(Dataset items)
■ ■ ■ ■ ■

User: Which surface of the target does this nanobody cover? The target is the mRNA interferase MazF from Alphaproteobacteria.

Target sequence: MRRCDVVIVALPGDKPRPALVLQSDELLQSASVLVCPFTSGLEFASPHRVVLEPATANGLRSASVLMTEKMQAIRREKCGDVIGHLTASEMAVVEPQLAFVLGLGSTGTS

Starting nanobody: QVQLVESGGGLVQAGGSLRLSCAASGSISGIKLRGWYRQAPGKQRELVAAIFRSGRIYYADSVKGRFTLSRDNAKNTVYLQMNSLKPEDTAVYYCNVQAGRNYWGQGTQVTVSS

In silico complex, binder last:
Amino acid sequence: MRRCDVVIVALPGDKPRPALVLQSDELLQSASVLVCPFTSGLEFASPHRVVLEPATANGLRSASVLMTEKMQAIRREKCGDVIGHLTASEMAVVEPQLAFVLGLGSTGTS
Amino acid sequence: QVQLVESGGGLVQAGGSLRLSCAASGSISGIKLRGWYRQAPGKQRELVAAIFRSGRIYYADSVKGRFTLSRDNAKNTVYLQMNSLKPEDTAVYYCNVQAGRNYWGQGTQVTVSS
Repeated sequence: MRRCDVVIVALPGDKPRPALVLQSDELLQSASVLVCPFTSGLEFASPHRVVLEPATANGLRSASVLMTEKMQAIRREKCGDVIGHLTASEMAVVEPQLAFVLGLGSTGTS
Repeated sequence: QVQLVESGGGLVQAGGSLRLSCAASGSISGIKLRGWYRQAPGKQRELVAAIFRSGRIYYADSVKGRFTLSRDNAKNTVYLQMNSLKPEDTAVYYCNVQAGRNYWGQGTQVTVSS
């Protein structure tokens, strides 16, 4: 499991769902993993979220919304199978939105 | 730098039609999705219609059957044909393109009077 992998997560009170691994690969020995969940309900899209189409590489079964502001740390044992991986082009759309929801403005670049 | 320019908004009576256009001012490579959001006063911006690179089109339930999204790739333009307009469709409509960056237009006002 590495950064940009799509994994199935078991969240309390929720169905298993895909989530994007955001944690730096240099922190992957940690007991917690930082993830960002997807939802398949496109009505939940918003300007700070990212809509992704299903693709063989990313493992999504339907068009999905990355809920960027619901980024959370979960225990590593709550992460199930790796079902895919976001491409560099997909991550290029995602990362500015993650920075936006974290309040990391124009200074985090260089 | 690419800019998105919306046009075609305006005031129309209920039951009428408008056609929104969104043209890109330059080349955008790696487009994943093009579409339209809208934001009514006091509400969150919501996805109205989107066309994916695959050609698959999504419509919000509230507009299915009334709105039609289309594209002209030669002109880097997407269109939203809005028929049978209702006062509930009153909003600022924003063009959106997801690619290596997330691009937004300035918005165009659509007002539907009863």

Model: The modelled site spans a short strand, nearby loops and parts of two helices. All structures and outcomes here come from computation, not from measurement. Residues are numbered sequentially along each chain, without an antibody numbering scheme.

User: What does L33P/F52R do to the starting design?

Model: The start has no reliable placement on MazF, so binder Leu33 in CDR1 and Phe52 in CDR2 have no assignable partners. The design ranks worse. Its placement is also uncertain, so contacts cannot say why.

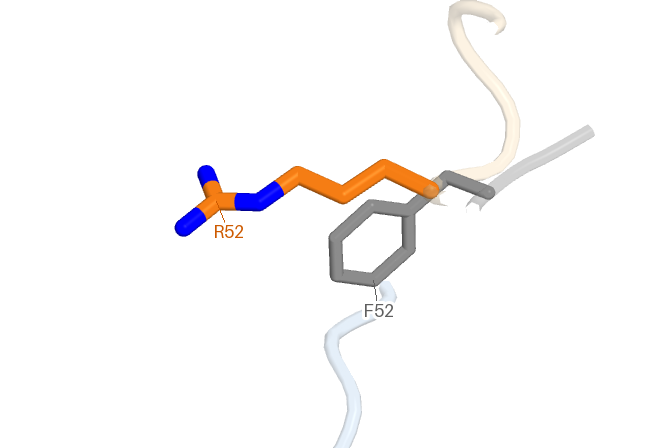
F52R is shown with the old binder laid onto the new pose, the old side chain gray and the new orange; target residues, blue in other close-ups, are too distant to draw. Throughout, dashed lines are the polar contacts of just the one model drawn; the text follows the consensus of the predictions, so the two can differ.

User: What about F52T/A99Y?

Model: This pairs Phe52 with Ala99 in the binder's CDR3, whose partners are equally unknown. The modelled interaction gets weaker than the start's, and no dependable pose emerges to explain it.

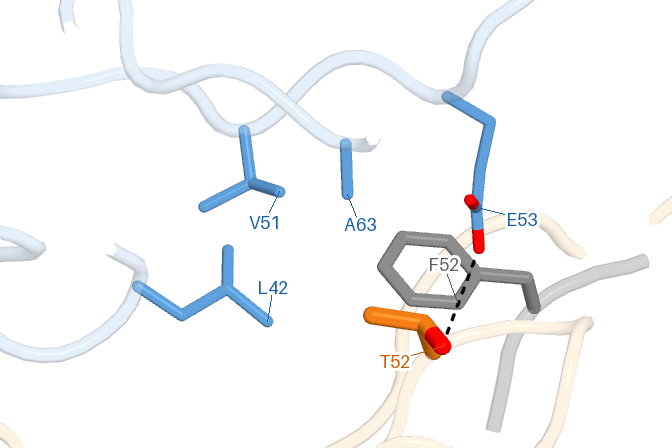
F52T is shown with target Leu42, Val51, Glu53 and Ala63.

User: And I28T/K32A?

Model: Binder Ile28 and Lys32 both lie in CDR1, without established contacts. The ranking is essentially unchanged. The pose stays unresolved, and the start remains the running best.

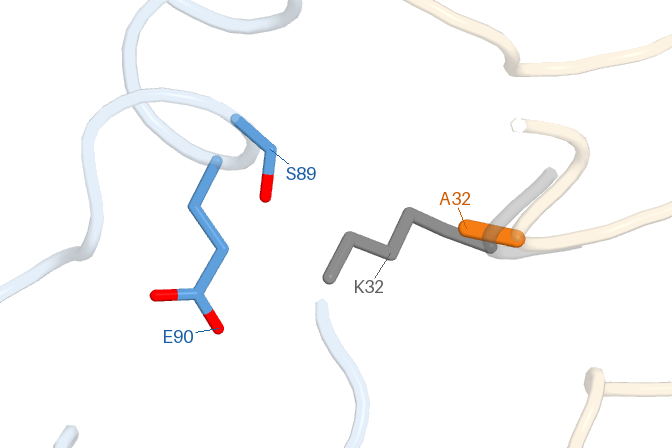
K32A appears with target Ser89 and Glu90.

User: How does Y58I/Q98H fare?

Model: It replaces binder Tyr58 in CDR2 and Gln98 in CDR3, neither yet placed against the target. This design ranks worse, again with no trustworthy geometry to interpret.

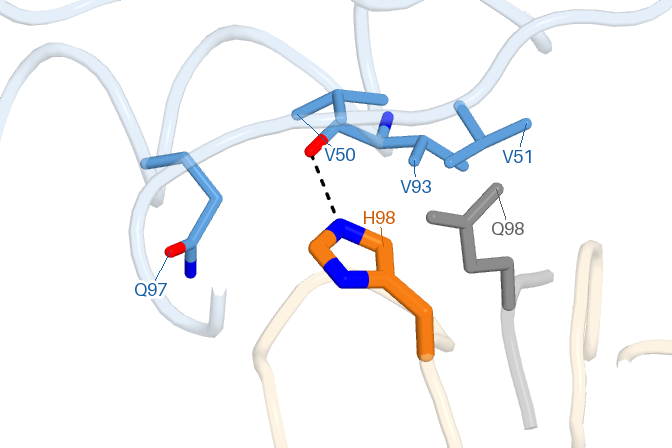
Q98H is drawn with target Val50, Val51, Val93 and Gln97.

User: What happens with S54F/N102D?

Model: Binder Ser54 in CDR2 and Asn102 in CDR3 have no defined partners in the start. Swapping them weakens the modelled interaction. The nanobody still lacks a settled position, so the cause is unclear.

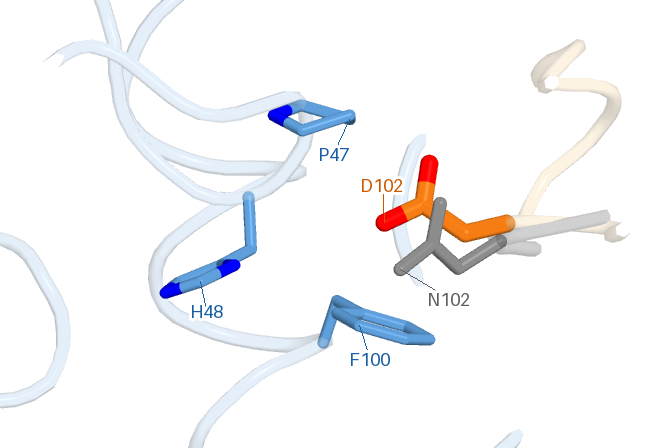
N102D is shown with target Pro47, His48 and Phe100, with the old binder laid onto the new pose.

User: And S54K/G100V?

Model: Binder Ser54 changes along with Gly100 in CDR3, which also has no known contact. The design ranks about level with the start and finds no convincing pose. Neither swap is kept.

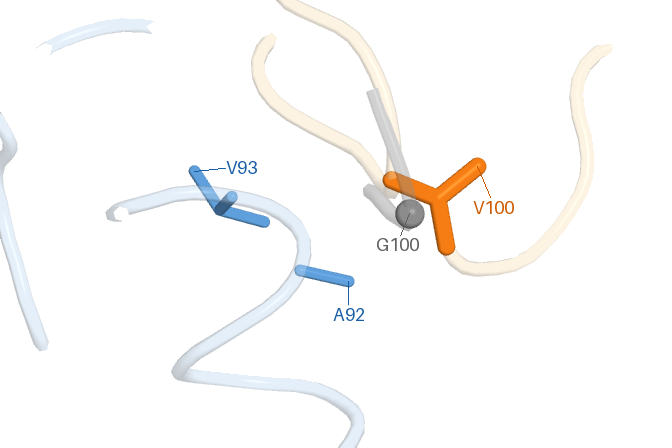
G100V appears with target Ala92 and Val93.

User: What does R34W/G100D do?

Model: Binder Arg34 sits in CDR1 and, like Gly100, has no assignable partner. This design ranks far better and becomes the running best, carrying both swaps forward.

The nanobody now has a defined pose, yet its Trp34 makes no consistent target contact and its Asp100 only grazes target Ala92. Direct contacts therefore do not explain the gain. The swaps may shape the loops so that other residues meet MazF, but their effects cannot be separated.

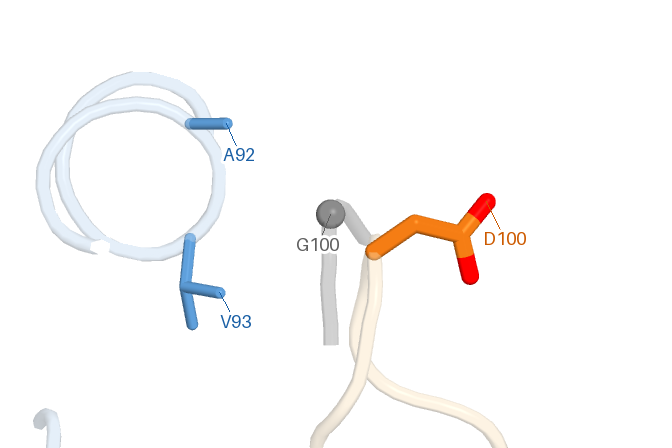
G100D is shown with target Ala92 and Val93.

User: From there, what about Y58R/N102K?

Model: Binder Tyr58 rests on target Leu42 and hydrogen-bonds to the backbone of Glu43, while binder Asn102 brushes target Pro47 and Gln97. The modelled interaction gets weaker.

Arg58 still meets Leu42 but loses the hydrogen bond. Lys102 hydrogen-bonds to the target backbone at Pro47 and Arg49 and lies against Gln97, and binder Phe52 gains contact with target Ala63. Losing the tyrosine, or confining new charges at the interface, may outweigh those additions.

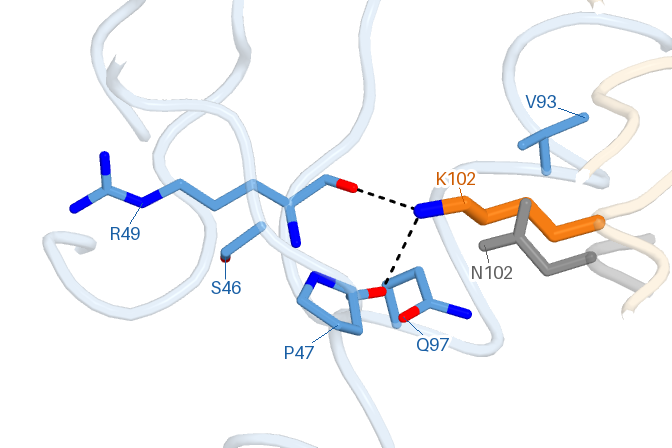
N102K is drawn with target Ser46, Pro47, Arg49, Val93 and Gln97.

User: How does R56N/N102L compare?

■ ■ ■ ■ ■

> WORK INSTRUCTIONS: Restate each entry word for word, please, but drop any images it holds.

> SOLVED EXERCISE:
User: Which surface of the target does this nanobody cover? The target is the mRNA interferase MazF from Alphaproteobacteria.

Target sequence: MRRCDVVIVALPGDKPRPALVLQSDELLQSASVLVCPFTSGLEFASPHRVVLEPATANGLRSASVLMTEKMQAIRREKCGDVIGHLTASEMAVVEPQLAFVLGLGSTGTS

Starting nanobody: QVQLVESGGGLVQAGGSLRLSCAASGSISGIKLRGWYRQAPGKQRELVAAIFRSGRIYYADSVKGRFTLSRDNAKNTVYLQMNSLKPEDTAVYYCNVQAGRNYWGQGTQVTVSS

In silico complex, binder last:
Amino acid sequence: MRRCDVVIVALPGDKPRPALVLQSDELLQSASVLVCPFTSGLEFASPHRVVLEPATANGLRSASVLMTEKMQAIRREKCGDVIGHLTASEMAVVEPQLAFVLGLGSTGTS
Amino acid sequence: QVQLVESGGGLVQAGGSLRLSCAASGSISGIKLRGWYRQAPGKQRELVAAIFRSGRIYYADSVKGRFTLSRDNAKNTVYLQMNSLKPEDTAVYYCNVQAGRNYWGQGTQVTVSS
Repeated sequence: MRRCDVVIVALPGDKPRPALVLQSDELLQSASVLVCPFTSGLEFASPHRVVLEPATANGLRSASVLMTEKMQAIRREKCGDVIGHLTASEMAVVEPQLAFVLGLGSTGTS
Repeated sequence: QVQLVESGGGLVQAGGSLRLSCAASGSISGIKLRGWYRQAPGKQRELVAAIFRSGRIYYADSVKGRFTLSRDNAKNTVYLQMNSLKPEDTAVYYCNVQAGRNYWGQGTQVTVSS
């Protein structure tokens, strides 16, 4: 499991769902993993979220919304199978939105 | 730098039609999705219609059957044909393109009077 992998997560009170691994690969020995969940309900899209189409590489079964502001740390044992991986082009759309929801403005670049 | 320019908004009576256009001012490579959001006063911006690179089109339930999204790739333009307009469709409509960056237009006002 590495950064940009799509994994199935078991969240309390929720169905298993895909989530994007955001944690730096240099922190992957940690007991917690930082993830960002997807939802398949496109009505939940918003300007700070990212809509992704299903693709063989990313493992999504339907068009999905990355809920960027619901980024959370979960225990590593709550992460199930790796079902895919976001491409560099997909991550290029995602990362500015993650920075936006974290309040990391124009200074985090260089 | 690419800019998105919306046009075609305006005031129309209920039951009428408008056609929104969104043209890109330059080349955008790696487009994943093009579409339209809208934001009514006091509400969150919501996805109205989107066309994916695959050609698959999504419509919000509230507009299915009334709105039609289309594209002209030669002109880097997407269109939203809005028929049978209702006062509930009153909003600022924003063009959106997801690619290596997330691009937004300035918005165009659509007002539907009863």

Model: The modelled site spans a short strand, nearby loops and parts of two helices. All structures and outcomes here come from computation, not from measurement. Residues are numbered sequentially along each chain, without an antibody numbering scheme.

User: What does L33P/F52R do to the starting design?

Model: The start has no reliable placement on MazF, so binder Leu33 in CDR1 and Phe52 in CDR2 have no assignable partners. The design ranks worse. Its placement is also uncertain, so contacts cannot say why.

F52R is shown with the old binder laid onto the new pose, the old side chain gray and the new orange; target residues, blue in other close-ups, are too distant to draw. Throughout, dashed lines are the polar contacts of just the one model drawn; the text follows the consensus of the predictions, so the two can differ.

User: What about F52T/A99Y?

Model: This pairs Phe52 with Ala99 in the binder's CDR3, whose partners are equally unknown. The modelled interaction gets weaker than the start's, and no dependable pose emerges to explain it.

F52T is shown with target Leu42, Val51, Glu53 and Ala63.

User: And I28T/K32A?

Model: Binder Ile28 and Lys32 both lie in CDR1, without established contacts. The ranking is essentially unchanged. The pose stays unresolved, and the start remains the running best.

K32A appears with target Ser89 and Glu90.

User: How does Y58I/Q98H fare?

Model: It replaces binder Tyr58 in CDR2 and Gln98 in CDR3, neither yet placed against the target. This design ranks worse, again with no trustworthy geometry to interpret.

Q98H is drawn with target Val50, Val51, Val93 and Gln97.

User: What happens with S54F/N102D?

Model: Binder Ser54 in CDR2 and Asn102 in CDR3 have no defined partners in the start. Swapping them weakens the modelled interaction. The nanobody still lacks a settled position, so the cause is unclear.

N102D is shown with target Pro47, His48 and Phe100, with the old binder laid onto the new pose.

User: And S54K/G100V?

Model: Binder Ser54 changes along with Gly100 in CDR3, which also has no known contact. The design ranks about level with the start and finds no convincing pose. Neither swap is kept.

G100V appears with target Ala92 and Val93.

User: What does R34W/G100D do?

Model: Binder Arg34 sits in CDR1 and, like Gly100, has no assignable partner. This design ranks far better and becomes the running best, carrying both swaps forward.

The nanobody now has a defined pose, yet its Trp34 makes no consistent target contact and its Asp100 only grazes target Ala92. Direct contacts therefore do not explain the gain. The swaps may shape the loops so that other residues meet MazF, but their effects cannot be separated.

G100D is shown with target Ala92 and Val93.

User: From there, what about Y58R/N102K?

Model: Binder Tyr58 rests on target Leu42 and hydrogen-bonds to the backbone of Glu43, while binder Asn102 brushes target Pro47 and Gln97. The modelled interaction gets weaker.

Arg58 still meets Leu42 but loses the hydrogen bond. Lys102 hydrogen-bonds to the target backbone at Pro47 and Arg49 and lies against Gln97, and binder Phe52 gains contact with target Ala63. Losing the tyrosine, or confining new charges at the interface, may outweigh those additions.

N102K is drawn with target Ser46, Pro47, Arg49, Val93 and Gln97.

User: How does R56N/N102L compare?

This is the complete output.